→ **ASSIGNMENT**: Could you copy out all the lines in the material below where the word "nonpolar" occurs?

→ **EXERCISE INPUTS**:
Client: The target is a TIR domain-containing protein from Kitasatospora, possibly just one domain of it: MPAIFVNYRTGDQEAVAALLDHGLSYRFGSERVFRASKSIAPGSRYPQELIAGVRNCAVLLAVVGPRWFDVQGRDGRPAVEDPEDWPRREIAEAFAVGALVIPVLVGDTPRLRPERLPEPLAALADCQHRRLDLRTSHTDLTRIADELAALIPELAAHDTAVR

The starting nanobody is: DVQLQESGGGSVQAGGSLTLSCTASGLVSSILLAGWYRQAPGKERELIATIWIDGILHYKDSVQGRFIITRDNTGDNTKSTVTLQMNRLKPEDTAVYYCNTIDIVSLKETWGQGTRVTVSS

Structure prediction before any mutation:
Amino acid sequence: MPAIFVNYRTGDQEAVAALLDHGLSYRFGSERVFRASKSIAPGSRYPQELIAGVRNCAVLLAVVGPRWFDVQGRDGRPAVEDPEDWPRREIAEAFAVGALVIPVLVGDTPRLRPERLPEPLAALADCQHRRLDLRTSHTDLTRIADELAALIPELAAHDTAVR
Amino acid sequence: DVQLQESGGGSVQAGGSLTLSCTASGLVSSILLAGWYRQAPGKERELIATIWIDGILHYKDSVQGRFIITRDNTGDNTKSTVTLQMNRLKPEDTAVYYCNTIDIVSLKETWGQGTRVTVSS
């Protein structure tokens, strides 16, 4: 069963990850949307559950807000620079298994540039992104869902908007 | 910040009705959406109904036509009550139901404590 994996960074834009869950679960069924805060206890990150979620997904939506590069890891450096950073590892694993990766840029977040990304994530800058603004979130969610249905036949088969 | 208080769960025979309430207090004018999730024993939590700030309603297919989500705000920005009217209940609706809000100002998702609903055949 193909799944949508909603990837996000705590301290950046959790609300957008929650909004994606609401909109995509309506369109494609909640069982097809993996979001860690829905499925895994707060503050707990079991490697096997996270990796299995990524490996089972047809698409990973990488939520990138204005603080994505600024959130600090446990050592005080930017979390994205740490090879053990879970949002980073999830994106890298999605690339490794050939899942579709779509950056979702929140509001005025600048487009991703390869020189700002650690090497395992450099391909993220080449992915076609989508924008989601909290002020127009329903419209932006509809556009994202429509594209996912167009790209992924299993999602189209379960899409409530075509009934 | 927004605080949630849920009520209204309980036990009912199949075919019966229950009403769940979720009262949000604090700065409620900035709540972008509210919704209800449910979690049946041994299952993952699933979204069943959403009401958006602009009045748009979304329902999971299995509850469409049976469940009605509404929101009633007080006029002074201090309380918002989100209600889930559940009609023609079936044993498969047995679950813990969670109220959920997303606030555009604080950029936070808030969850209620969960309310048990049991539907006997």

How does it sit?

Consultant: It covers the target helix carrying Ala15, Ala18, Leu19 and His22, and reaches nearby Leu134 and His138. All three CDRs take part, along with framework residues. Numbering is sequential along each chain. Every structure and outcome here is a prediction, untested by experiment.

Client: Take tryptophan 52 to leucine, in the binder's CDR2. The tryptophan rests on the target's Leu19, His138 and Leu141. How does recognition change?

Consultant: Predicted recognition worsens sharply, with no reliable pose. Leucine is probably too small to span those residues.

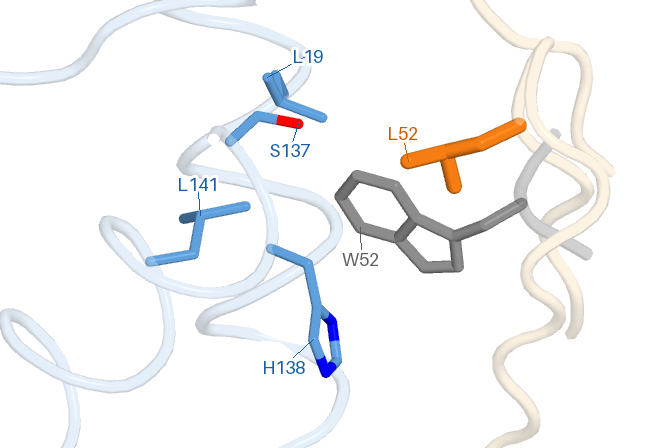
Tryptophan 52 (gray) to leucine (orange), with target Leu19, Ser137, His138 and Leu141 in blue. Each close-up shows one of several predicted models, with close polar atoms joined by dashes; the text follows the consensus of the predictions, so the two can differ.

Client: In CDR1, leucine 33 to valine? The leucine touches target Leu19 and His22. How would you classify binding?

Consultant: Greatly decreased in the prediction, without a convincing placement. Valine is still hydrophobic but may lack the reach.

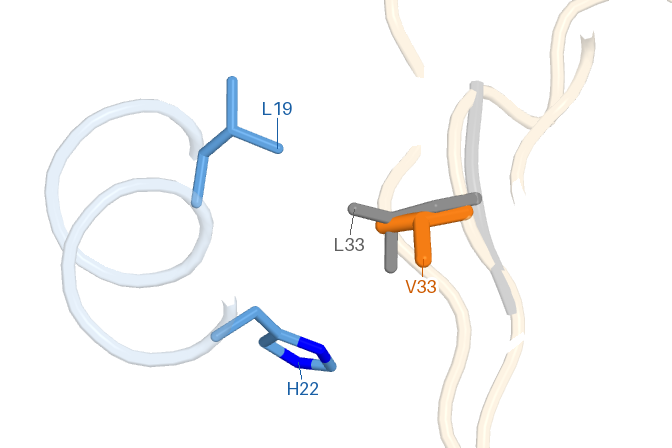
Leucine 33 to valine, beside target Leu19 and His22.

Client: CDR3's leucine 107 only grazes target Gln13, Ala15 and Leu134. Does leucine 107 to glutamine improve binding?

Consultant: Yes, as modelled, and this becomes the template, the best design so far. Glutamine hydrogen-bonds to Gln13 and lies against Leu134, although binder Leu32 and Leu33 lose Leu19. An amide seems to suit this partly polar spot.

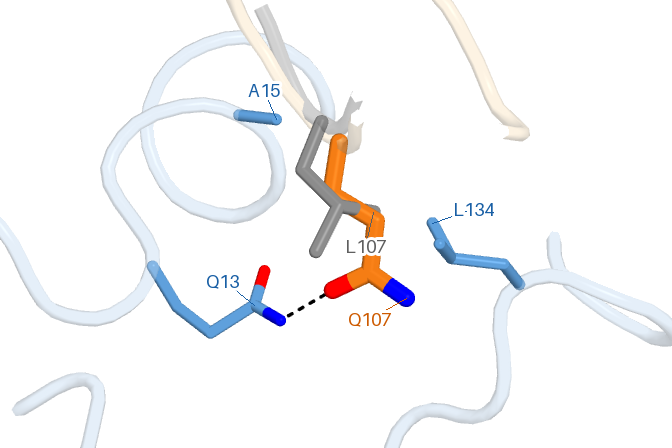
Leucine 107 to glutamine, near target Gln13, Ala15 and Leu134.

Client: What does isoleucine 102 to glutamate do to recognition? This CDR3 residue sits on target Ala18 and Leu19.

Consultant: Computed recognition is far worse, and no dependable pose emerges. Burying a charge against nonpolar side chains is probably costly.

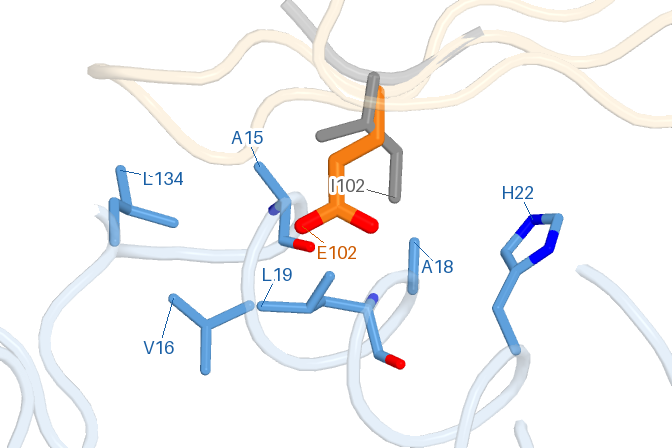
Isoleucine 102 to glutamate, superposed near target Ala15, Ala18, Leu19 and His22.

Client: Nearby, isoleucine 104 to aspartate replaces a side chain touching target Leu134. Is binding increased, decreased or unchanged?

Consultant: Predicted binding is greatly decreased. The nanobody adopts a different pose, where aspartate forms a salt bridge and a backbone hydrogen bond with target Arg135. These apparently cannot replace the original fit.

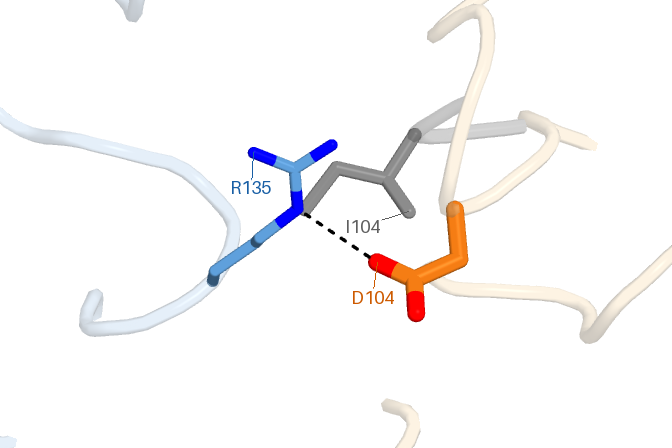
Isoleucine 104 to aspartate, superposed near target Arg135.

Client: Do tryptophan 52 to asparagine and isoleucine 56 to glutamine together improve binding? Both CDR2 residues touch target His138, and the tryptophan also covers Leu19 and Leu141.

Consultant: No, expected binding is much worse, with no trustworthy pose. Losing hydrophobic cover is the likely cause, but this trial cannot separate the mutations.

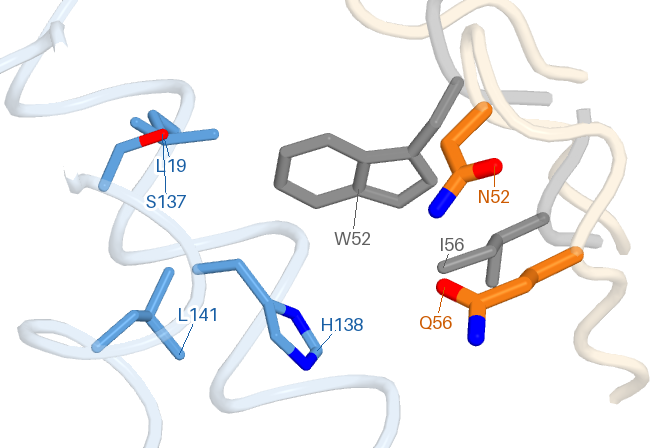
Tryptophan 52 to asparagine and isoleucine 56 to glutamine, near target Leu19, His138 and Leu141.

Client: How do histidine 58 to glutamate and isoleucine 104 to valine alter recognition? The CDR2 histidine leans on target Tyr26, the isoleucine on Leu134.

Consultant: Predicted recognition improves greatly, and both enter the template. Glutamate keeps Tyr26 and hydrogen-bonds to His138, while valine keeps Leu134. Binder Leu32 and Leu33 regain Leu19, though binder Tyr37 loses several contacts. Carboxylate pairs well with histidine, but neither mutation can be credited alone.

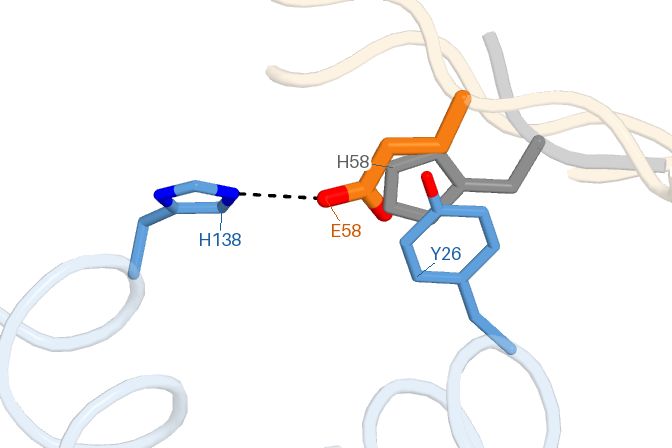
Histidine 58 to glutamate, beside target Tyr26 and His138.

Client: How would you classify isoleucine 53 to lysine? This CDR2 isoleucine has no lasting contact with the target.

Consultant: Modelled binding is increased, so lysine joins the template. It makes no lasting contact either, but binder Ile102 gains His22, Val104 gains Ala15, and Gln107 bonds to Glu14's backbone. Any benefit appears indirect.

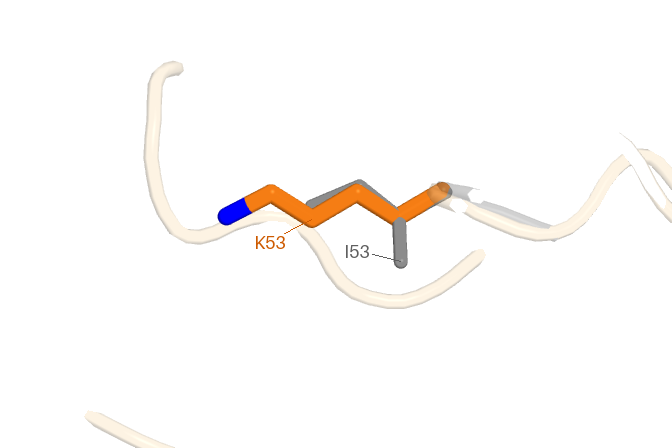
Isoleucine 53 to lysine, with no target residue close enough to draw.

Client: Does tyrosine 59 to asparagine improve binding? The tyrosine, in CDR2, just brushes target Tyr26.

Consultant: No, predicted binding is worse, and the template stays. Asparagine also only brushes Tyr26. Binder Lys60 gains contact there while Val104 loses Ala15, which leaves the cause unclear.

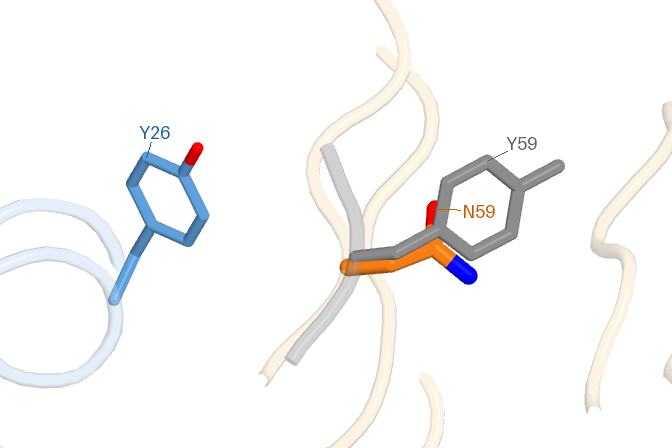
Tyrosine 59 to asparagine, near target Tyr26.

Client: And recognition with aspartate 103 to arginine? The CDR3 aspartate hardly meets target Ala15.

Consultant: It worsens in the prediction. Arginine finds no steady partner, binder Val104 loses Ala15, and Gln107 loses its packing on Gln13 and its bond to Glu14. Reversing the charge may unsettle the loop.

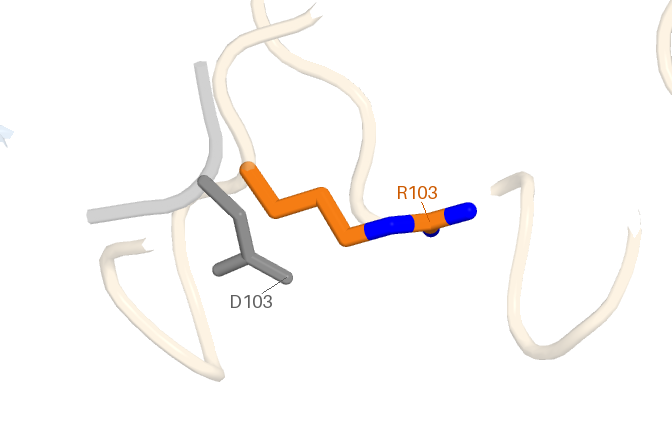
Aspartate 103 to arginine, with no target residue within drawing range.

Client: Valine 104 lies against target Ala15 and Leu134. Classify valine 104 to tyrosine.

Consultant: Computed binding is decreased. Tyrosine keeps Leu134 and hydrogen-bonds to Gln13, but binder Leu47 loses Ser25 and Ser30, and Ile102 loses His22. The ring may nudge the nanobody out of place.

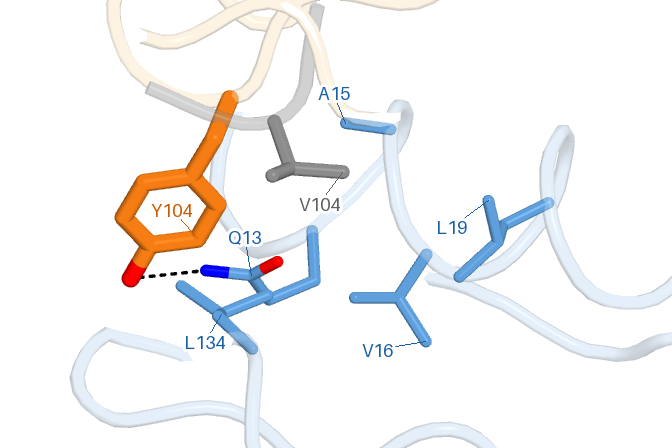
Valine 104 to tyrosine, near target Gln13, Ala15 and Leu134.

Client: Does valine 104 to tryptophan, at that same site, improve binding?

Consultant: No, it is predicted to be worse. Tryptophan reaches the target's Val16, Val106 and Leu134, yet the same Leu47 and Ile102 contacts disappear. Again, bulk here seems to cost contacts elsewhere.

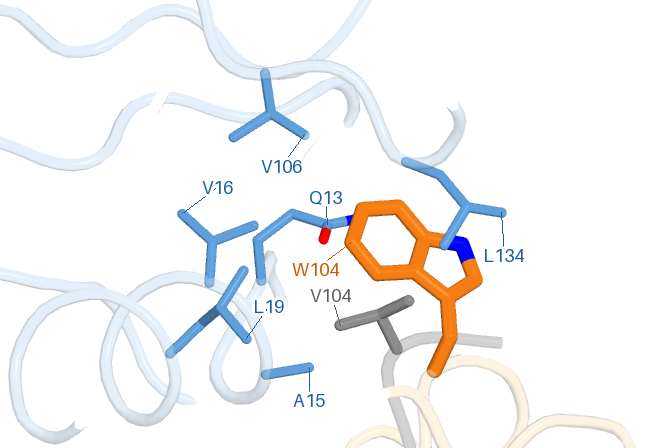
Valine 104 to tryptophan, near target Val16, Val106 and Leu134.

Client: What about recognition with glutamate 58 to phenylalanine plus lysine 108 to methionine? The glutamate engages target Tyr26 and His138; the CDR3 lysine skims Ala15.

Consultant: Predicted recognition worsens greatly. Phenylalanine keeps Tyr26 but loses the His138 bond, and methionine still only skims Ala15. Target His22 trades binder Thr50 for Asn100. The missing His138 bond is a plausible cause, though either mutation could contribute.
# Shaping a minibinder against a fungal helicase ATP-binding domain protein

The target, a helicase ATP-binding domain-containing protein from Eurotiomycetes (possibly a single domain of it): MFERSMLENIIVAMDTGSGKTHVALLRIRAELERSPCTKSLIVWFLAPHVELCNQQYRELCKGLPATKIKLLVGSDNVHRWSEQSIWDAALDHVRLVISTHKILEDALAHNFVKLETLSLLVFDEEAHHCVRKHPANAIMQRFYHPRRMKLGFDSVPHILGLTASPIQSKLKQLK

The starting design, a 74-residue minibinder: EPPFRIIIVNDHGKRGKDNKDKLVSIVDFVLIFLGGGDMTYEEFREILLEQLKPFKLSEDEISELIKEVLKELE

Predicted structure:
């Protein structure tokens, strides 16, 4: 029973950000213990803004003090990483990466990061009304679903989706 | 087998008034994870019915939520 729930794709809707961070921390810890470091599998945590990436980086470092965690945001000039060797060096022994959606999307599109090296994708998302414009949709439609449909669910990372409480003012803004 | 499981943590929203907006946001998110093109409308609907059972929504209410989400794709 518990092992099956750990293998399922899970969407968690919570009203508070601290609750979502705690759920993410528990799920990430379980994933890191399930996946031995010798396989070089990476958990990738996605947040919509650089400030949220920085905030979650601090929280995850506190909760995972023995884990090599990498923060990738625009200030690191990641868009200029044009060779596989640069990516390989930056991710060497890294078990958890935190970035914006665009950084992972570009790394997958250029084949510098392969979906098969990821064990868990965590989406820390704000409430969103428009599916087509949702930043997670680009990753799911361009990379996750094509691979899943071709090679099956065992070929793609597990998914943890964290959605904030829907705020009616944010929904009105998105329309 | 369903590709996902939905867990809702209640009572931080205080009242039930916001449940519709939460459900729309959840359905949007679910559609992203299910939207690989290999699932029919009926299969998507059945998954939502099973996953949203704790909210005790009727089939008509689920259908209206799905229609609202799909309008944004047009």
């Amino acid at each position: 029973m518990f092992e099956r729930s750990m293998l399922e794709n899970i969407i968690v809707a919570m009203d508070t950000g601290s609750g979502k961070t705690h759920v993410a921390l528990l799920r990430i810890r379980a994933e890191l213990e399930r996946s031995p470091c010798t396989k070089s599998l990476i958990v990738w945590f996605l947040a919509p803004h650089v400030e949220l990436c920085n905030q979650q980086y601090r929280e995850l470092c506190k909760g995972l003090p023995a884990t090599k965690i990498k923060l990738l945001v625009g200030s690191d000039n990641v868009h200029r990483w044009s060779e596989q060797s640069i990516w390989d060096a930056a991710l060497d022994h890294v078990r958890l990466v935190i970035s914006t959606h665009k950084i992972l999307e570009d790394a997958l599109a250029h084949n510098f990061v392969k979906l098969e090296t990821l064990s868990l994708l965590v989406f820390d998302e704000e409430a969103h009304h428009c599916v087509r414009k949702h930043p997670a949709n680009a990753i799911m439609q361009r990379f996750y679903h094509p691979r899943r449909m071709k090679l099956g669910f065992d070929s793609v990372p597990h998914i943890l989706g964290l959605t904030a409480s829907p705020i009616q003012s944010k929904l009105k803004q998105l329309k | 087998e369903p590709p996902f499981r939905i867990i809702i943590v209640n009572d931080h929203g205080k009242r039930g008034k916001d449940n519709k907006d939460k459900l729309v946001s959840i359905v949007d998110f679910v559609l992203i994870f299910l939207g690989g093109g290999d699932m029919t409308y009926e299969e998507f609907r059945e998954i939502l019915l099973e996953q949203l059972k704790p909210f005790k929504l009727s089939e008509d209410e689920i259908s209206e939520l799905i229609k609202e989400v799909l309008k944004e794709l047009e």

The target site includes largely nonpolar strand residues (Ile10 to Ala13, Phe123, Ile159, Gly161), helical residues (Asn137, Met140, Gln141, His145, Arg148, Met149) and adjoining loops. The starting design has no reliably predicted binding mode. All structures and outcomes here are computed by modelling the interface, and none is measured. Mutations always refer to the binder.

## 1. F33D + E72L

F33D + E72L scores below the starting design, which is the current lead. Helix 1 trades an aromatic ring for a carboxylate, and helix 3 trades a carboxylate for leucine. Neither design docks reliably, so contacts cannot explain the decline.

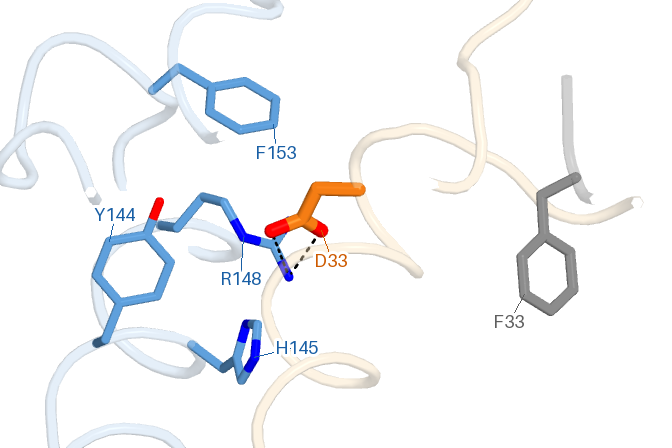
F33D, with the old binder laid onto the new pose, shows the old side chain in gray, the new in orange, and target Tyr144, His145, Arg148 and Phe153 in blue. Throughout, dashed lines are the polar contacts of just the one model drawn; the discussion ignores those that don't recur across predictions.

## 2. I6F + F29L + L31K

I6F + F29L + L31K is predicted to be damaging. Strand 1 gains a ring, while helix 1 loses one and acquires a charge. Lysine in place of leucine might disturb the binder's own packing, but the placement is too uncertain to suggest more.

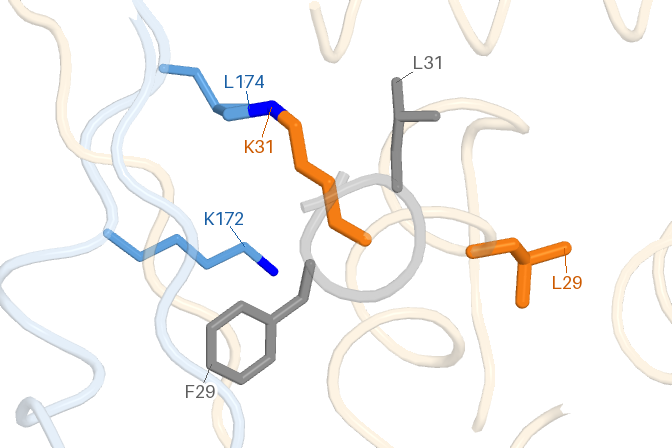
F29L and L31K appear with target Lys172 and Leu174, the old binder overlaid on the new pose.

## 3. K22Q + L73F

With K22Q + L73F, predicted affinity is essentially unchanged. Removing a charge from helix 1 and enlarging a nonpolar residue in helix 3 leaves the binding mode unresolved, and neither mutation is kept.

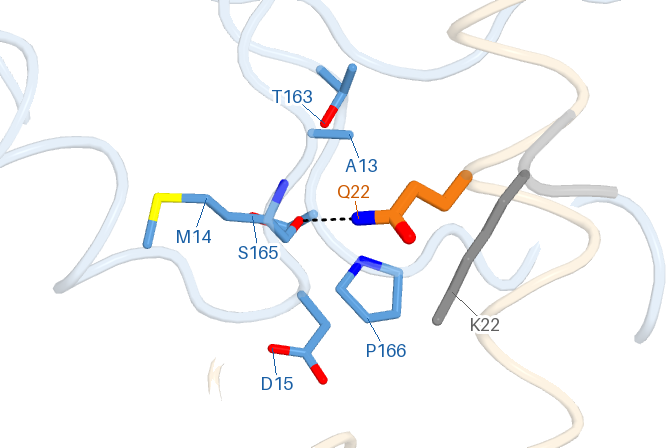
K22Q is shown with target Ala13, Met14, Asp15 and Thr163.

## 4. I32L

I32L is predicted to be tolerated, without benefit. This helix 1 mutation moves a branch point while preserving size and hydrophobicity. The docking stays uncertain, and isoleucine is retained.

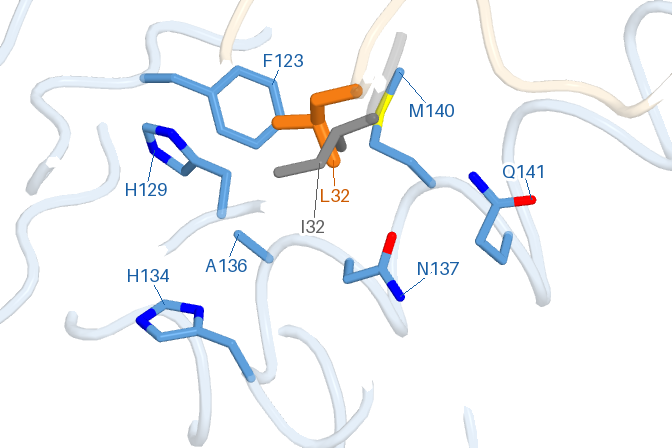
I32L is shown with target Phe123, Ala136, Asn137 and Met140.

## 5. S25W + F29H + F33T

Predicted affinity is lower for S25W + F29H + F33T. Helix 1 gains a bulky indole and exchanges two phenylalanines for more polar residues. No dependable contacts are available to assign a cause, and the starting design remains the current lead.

→ **COMPLETED TASK**:
Consultant: Computed recognition is far worse, and no dependable pose emerges. Burying a charge against nonpolar side chains is probably costly.
The target site includes largely nonpolar strand residues (Ile10 to Ala13, Phe123, Ile159, Gly161), helical residues (Asn137, Met140, Gln141, His145, Arg148, Met149) and adjoining loops. The starting design has no reliably predicted binding mode. All structures and outcomes here are computed by modelling the interface, and none is measured. Mutations always refer to the binder.
With K22Q + L73F, predicted affinity is essentially unchanged. Removing a charge from helix 1 and enlarging a nonpolar residue in helix 3 leaves the binding mode unresolved, and neither mutation is kept.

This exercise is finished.